(Recorded data)
※

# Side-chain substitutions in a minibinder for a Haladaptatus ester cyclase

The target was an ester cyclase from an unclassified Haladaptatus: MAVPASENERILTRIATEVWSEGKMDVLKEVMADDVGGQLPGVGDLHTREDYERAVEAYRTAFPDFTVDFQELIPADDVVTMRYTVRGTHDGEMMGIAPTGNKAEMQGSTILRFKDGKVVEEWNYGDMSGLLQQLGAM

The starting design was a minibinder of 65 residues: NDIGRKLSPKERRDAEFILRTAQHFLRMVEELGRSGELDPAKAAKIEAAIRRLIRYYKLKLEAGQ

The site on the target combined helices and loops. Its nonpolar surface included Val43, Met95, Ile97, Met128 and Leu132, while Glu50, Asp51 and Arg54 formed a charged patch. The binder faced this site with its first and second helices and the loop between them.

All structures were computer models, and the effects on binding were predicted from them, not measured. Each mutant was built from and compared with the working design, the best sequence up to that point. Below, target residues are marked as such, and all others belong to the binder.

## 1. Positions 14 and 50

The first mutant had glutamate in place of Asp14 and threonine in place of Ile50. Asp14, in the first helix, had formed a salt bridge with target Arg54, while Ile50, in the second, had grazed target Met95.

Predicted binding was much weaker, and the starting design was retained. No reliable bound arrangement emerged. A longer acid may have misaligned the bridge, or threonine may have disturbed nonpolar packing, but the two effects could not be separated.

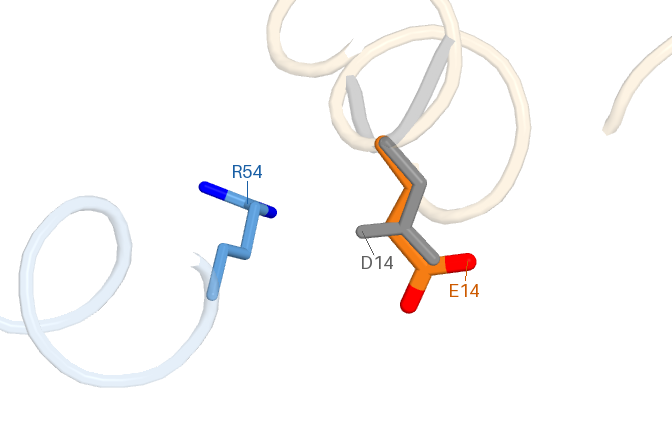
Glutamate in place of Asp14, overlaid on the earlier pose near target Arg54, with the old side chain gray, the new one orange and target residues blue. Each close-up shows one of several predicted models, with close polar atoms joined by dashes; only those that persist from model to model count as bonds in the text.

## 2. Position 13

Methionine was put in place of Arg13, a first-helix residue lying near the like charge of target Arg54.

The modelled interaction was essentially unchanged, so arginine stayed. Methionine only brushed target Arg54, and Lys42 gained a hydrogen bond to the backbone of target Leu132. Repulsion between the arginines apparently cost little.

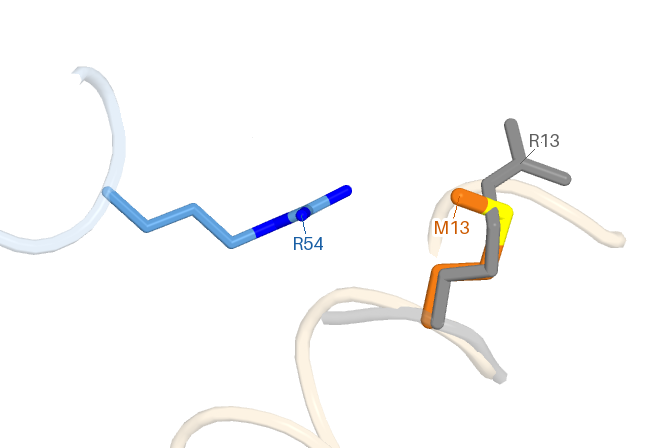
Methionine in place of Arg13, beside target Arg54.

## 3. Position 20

※

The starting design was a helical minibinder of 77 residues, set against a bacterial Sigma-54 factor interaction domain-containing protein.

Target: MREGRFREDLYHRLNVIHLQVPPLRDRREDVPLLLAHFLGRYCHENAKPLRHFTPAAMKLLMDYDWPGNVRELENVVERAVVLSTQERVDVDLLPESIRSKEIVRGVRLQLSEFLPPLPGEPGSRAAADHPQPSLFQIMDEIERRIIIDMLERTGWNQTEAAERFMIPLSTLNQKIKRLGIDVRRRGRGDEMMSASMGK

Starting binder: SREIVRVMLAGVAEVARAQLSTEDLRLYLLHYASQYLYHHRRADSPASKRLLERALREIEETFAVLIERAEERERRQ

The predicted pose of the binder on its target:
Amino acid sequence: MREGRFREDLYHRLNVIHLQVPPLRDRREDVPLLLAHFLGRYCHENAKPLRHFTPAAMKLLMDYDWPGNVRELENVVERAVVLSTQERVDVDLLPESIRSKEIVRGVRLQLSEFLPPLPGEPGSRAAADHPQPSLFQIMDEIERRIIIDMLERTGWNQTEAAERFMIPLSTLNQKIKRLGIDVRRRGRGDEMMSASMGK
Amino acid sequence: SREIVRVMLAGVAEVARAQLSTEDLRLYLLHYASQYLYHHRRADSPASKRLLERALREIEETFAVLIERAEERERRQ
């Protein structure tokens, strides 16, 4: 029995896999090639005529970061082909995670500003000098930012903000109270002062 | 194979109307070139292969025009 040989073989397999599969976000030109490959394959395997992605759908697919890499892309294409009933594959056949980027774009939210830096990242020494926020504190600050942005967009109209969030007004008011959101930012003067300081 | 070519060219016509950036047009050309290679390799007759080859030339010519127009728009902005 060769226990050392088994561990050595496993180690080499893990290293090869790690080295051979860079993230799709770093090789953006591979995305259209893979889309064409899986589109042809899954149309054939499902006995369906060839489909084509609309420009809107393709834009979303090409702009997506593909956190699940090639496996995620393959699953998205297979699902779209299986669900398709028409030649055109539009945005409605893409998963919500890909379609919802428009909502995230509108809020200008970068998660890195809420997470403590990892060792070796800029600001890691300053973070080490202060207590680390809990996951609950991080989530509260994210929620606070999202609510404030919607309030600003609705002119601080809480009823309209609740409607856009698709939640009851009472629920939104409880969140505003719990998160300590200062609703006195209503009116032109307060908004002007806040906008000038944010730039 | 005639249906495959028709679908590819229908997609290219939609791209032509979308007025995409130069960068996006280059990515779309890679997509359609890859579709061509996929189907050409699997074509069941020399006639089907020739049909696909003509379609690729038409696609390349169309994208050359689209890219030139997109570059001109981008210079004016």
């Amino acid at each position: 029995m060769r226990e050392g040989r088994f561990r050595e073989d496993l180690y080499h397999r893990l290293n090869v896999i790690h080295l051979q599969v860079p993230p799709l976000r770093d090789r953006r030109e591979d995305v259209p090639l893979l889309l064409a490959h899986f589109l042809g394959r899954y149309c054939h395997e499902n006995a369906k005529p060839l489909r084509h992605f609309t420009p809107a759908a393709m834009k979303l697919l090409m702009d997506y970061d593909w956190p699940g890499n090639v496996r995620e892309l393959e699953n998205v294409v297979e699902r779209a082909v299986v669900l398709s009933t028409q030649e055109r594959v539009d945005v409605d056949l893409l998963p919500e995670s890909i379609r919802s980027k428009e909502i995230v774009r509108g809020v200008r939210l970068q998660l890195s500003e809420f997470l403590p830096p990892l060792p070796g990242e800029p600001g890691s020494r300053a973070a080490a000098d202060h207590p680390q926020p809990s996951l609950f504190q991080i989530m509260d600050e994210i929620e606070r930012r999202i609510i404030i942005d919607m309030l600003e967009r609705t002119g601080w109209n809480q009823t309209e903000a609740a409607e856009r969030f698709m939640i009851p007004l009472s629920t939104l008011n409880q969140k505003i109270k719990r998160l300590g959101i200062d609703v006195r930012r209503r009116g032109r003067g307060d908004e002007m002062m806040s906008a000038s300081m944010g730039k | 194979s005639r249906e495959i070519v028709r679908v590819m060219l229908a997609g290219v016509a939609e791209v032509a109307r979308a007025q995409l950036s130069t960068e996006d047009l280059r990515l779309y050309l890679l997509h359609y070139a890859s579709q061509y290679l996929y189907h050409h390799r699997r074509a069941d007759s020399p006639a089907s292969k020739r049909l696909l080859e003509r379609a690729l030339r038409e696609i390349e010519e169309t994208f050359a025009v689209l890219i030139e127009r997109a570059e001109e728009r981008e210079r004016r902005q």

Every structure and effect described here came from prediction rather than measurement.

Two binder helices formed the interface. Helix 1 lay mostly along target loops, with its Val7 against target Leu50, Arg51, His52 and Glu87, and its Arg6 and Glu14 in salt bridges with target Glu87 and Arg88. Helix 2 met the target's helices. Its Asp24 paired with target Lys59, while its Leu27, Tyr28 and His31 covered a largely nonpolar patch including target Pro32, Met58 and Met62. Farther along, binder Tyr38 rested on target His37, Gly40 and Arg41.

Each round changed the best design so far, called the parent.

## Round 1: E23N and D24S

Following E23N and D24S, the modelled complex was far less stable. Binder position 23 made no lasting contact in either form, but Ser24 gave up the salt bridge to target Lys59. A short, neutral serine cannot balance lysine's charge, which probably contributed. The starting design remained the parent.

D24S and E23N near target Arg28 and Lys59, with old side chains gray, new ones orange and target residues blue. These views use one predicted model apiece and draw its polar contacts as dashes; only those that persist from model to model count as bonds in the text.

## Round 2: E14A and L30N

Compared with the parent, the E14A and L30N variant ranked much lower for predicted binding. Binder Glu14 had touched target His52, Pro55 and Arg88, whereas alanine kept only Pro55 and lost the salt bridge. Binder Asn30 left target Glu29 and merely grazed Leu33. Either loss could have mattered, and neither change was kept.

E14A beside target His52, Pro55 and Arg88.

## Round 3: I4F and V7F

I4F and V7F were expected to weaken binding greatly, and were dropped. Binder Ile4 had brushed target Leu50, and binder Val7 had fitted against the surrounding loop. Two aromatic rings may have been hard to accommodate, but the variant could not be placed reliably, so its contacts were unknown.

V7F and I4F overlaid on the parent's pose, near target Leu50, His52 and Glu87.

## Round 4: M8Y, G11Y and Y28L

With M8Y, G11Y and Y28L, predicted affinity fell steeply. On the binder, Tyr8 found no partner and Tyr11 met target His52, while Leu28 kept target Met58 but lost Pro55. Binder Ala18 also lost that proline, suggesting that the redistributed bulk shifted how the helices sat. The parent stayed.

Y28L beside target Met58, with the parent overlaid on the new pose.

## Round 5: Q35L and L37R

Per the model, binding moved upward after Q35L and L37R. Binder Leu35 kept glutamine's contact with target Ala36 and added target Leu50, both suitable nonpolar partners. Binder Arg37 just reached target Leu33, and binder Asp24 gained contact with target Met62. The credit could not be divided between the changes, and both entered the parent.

※

### EXERCISE INSTRUCTIONS:
Once the line with "Methionine was put" is found above, print it and every line after it through the line with "## 3. Position 20", exactly. Pictures stay out.

### TASK RESULT:
Methionine was put in place of Arg13, a first-helix residue lying near the like charge of target Arg54.

The modelled interaction was essentially unchanged, so arginine stayed. Methionine only brushed target Arg54, and Lys42 gained a hydrogen bond to the backbone of target Leu132. Repulsion between the arginines apparently cost little.

Methionine in place of Arg13, beside target Arg54.

## 3. Position 20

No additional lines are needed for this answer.